Among the 19 media types Nielsen breaks out, only cable TV and Spanish-language cable posted gains. Cable TV’s take was up 1.5 percent over the six-month period, even though it was down 2.7 during the first quarter. Spanish-language cable spending grew 0.6 percent.
Cable also registered one of the largest increases in ad spending, up nearly $500 million or 62 percent “a direct result of ad buys this year leading up to June’s DTV transition,” Nielsen said.

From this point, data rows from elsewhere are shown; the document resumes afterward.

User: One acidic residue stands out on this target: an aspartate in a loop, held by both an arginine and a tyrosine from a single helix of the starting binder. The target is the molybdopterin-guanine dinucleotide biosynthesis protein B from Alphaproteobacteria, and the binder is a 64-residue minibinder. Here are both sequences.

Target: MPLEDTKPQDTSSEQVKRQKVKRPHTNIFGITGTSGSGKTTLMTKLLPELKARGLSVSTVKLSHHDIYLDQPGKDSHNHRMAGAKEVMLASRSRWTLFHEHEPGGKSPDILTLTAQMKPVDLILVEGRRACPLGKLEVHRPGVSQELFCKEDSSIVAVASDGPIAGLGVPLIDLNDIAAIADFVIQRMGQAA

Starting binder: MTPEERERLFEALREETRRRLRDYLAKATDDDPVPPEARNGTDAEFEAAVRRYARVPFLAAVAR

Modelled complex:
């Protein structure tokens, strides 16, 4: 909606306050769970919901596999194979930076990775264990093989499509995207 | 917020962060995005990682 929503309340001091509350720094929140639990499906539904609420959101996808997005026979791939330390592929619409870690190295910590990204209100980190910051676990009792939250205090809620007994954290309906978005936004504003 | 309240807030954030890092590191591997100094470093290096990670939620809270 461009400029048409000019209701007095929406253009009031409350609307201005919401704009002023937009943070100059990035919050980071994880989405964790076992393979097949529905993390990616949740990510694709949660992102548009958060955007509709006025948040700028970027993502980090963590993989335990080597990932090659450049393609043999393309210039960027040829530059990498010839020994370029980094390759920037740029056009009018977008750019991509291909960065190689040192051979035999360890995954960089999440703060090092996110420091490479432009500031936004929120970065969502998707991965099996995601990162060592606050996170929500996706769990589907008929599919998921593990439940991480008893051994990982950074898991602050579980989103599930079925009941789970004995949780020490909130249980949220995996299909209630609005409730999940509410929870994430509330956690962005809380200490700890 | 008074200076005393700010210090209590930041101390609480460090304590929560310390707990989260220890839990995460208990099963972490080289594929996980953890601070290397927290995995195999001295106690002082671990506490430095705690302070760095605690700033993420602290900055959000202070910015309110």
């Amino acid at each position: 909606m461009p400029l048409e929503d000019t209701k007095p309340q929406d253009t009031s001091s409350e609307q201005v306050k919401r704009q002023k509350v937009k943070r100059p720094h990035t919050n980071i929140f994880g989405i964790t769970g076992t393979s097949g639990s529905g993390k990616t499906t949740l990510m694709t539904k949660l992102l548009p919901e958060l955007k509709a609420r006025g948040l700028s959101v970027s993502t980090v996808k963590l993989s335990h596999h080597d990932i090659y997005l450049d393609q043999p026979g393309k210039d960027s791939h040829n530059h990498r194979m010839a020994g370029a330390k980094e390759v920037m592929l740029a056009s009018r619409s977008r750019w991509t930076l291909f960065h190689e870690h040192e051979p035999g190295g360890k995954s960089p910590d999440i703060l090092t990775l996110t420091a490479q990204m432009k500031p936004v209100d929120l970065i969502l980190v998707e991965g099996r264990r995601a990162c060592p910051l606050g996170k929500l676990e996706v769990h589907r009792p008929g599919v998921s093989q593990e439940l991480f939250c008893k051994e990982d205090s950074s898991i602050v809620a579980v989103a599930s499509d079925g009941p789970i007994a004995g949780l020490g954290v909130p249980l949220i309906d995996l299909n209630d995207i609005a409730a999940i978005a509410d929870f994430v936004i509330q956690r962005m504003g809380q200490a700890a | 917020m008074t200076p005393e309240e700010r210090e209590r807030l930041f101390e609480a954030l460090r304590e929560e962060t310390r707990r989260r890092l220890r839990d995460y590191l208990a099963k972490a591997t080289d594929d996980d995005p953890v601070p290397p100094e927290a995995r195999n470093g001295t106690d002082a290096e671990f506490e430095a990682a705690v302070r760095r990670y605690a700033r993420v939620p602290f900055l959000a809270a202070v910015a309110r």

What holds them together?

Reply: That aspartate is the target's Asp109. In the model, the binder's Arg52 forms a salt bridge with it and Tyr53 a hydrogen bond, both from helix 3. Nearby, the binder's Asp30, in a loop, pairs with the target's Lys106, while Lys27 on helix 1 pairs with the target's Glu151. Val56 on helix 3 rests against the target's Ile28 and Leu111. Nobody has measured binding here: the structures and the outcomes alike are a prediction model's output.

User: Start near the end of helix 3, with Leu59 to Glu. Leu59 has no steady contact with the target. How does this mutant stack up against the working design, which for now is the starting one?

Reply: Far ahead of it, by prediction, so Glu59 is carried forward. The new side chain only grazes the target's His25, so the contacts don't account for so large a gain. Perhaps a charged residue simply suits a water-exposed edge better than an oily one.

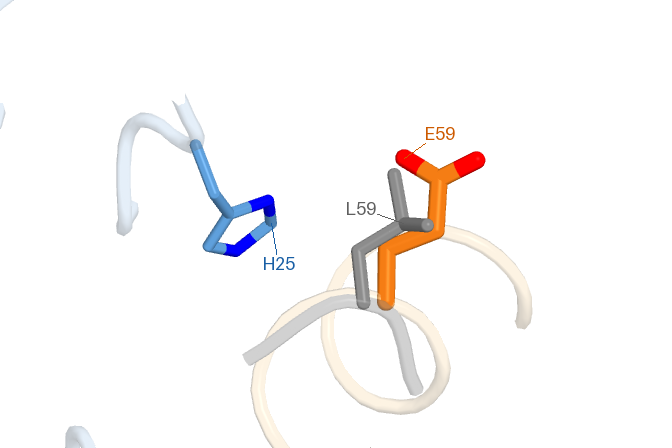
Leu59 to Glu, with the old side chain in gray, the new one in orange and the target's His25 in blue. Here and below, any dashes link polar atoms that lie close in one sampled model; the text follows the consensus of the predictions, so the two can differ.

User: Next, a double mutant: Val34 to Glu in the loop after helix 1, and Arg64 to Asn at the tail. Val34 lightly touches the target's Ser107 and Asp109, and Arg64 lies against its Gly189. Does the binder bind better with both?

Among the largest categories, Automotive stayed at the top, though it fell more than 31 percent, from nearly $5.4 billion last year to around $3.7 billion this year. Among local broadcasters, automotive industry spending fell 53 percent during the first half of this year, fro $1.4 billion in 1H08, to $640 million this year, according to TNS.
Fast Food came in at No. 2 among the top 10 with a 5 percent increase, from nearly $2.1 billion last year to $2.2 billion this year. McDonalds, Sonic, Domino’s and Papa John’s were among the franchises that increased spending.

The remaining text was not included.